CONFIDENTIAL
Issued by CSCU System Office 03/20/2015
REASONABLE ACCOMMODATION REQUEST FORM
To be completed by employee or job applicant requesting an accommodation. Send to:
TDirector of Human Resources/Labor Relations
(203) 285-2537
This form must be used by college employees and/or applicants for employment who believe
they have a disability and wish to request a reasonable accommodation under the Americans
with Disabilities Act (ADA) or other applicable State and Federal civil rights laws. By considering
this request, the College does not consider or regard the person making the request as having a
disability as defined by the ADA, the Connecticut Fair Employment Practices Act, or any other
applicable law.
The purpose of this form is to assist the College in determining whether, or to what extent, a
reasonable accommodation is appropriate for an employee or applicant for employment.
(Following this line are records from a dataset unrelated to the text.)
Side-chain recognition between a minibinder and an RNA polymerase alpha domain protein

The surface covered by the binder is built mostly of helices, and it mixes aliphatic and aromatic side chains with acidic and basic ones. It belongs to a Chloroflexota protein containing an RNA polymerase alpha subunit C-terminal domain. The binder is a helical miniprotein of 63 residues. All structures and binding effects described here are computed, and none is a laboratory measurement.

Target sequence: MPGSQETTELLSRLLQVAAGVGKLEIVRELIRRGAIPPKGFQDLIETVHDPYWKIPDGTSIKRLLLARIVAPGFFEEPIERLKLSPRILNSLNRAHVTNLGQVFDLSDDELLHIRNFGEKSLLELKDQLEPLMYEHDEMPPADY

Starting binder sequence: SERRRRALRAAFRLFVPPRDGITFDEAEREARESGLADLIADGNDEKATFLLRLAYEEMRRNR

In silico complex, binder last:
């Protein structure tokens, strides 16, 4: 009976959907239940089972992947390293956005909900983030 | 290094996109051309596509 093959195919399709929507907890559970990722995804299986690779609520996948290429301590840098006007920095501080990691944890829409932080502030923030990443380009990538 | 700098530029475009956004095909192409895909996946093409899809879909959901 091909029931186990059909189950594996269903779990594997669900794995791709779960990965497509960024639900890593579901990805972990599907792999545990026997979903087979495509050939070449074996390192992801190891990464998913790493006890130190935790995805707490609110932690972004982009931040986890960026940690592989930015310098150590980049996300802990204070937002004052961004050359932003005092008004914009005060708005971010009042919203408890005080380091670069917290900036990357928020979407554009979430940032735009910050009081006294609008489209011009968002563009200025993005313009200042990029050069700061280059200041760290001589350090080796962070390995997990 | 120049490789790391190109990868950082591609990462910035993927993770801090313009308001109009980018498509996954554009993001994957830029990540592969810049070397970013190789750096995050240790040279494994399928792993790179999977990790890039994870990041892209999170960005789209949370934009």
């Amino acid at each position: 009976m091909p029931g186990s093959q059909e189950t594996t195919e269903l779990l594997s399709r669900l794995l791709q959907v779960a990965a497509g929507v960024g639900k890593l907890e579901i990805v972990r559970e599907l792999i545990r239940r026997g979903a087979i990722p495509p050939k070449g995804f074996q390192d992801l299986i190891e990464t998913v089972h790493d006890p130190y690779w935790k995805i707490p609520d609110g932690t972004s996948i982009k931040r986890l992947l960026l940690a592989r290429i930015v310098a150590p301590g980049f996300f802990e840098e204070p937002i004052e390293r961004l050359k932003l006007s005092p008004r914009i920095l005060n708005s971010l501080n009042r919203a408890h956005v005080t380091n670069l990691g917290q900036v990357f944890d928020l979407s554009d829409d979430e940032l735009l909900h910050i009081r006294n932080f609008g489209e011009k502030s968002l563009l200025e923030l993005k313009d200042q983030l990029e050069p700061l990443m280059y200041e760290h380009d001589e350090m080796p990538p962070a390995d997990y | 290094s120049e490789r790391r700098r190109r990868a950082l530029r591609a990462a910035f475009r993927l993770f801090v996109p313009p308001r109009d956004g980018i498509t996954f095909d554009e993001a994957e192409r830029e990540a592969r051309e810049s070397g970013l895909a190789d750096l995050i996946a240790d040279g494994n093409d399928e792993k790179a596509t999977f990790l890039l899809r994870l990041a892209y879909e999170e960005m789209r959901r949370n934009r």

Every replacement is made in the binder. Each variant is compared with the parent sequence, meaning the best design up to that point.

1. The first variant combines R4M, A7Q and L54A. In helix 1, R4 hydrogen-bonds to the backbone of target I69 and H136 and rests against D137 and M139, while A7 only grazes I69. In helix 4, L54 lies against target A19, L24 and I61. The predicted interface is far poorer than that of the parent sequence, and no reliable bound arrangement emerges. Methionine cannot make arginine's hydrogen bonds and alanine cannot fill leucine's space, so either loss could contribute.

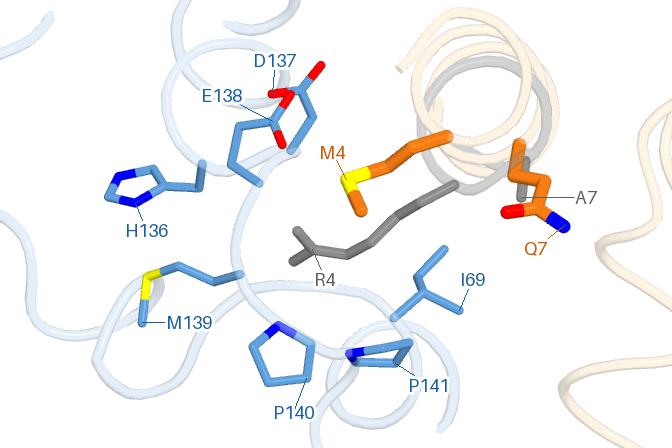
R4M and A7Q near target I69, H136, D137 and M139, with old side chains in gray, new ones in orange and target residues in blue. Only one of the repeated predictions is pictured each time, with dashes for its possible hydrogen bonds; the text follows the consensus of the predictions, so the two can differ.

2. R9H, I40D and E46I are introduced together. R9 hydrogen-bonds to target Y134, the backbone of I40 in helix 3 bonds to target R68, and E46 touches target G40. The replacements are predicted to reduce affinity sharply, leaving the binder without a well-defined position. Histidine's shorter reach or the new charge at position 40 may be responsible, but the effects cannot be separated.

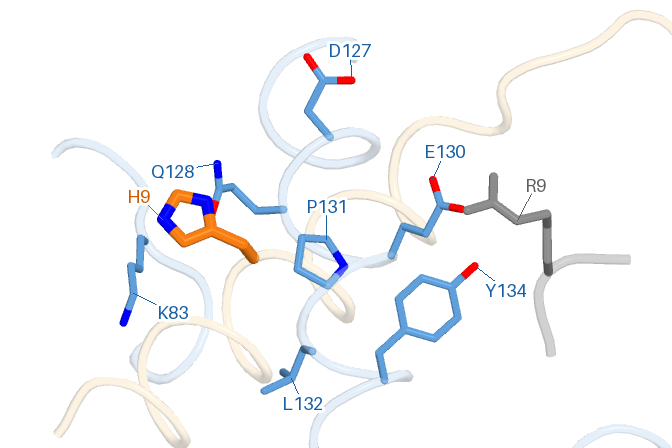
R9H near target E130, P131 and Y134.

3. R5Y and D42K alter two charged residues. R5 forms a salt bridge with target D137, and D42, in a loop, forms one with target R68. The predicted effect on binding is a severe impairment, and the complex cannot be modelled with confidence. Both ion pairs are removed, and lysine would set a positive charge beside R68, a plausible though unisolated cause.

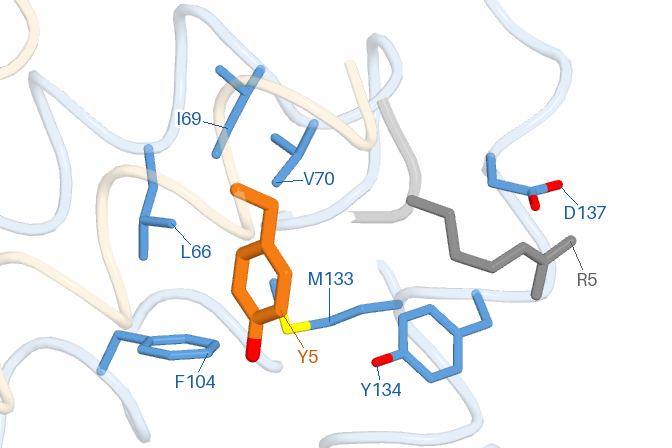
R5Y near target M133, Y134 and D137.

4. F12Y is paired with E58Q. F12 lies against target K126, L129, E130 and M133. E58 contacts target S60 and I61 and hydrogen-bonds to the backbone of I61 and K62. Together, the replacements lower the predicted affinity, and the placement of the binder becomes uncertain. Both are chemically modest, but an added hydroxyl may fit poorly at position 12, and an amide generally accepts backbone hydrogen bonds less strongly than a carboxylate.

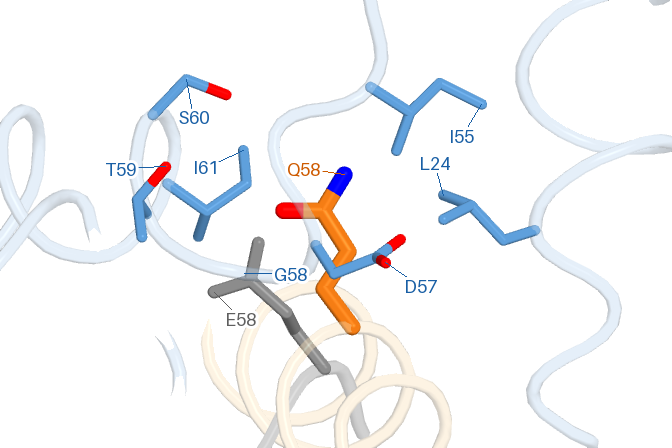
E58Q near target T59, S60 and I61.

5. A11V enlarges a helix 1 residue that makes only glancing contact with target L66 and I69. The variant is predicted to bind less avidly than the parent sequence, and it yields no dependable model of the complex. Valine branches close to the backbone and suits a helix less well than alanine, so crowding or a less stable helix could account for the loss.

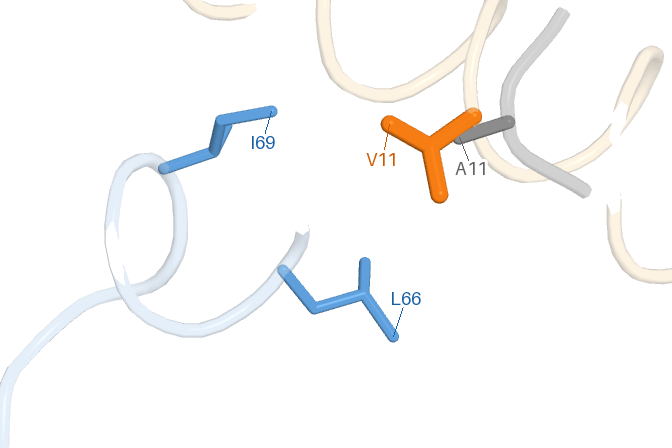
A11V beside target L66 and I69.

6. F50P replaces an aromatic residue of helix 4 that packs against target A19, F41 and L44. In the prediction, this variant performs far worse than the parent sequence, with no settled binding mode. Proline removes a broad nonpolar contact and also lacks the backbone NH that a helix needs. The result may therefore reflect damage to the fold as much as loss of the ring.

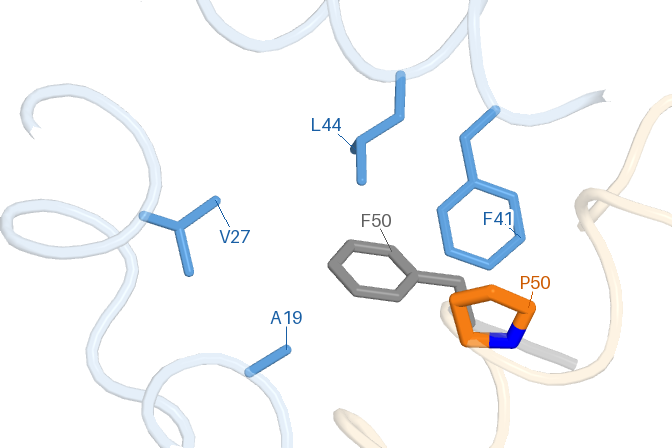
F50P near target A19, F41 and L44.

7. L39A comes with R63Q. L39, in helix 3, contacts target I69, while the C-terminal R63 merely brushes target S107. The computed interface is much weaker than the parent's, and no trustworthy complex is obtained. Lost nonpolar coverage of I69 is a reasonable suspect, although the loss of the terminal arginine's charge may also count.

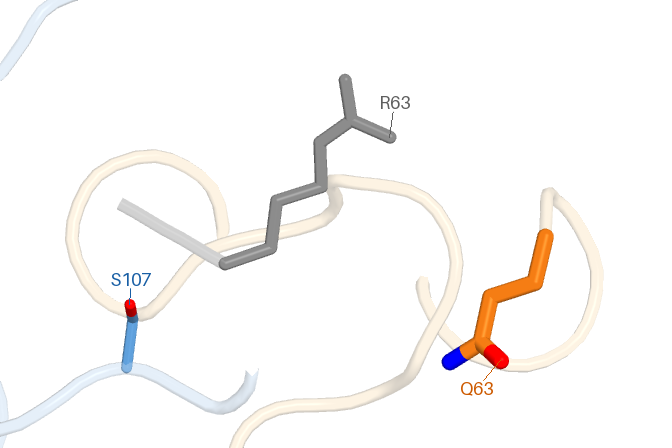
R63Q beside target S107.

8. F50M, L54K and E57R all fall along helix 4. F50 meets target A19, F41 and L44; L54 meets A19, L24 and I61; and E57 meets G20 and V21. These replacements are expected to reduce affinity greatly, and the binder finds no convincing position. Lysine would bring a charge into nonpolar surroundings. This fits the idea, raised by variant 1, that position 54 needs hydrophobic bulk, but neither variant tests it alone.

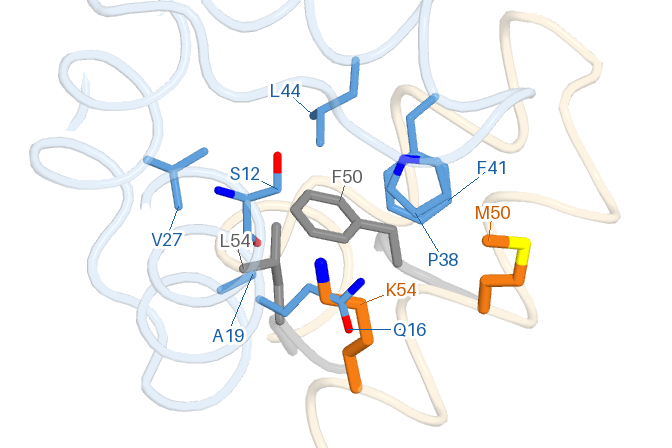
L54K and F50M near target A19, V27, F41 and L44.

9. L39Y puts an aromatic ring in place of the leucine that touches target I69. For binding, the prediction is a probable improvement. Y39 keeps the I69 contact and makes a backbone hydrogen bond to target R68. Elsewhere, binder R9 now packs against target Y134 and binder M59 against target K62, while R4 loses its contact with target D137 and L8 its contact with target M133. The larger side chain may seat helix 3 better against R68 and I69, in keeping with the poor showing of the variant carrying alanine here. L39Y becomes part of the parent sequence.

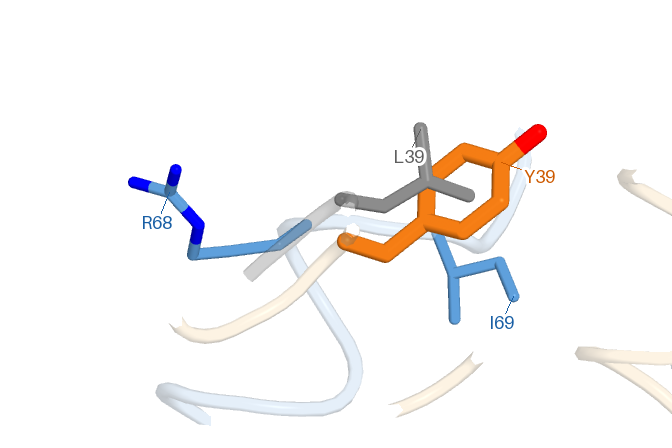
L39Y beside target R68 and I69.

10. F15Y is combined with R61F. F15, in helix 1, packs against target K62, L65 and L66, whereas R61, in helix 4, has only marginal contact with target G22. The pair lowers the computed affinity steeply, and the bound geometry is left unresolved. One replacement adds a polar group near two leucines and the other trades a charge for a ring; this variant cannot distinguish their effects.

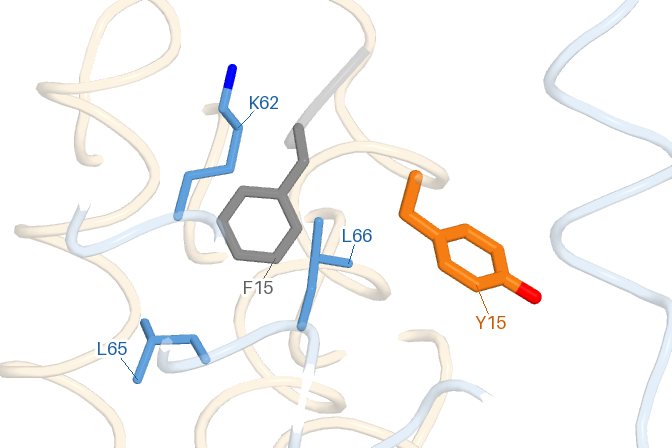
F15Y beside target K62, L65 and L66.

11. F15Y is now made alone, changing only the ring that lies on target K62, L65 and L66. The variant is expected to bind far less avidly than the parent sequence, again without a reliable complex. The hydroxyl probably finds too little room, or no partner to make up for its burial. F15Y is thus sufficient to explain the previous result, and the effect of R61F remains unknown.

This
form must be maintained separately from the employee’s personnel file and is a confidential
document.
Fill out all sections that apply to you
Name:______________________________________ Date of Request_______________
Job Title/Classification:_________________________ Phone #: ____________________
Supervisor’s Name:____________________________ Phone #: ____________________
Department/Unit:_________________________________________________________
If job applicant, for what position are you applying? _____________________________
1. Identify the physical and/or mental impairment(s) for which you are requesting an
accommodation and expected prognosis/duration of the impairment(s).
2. Explain how the impairment(s) listed in #1 affects your ability to perform the essential
function(s) of the job/job applying for.
3. List the accommodation(s) you are requesting.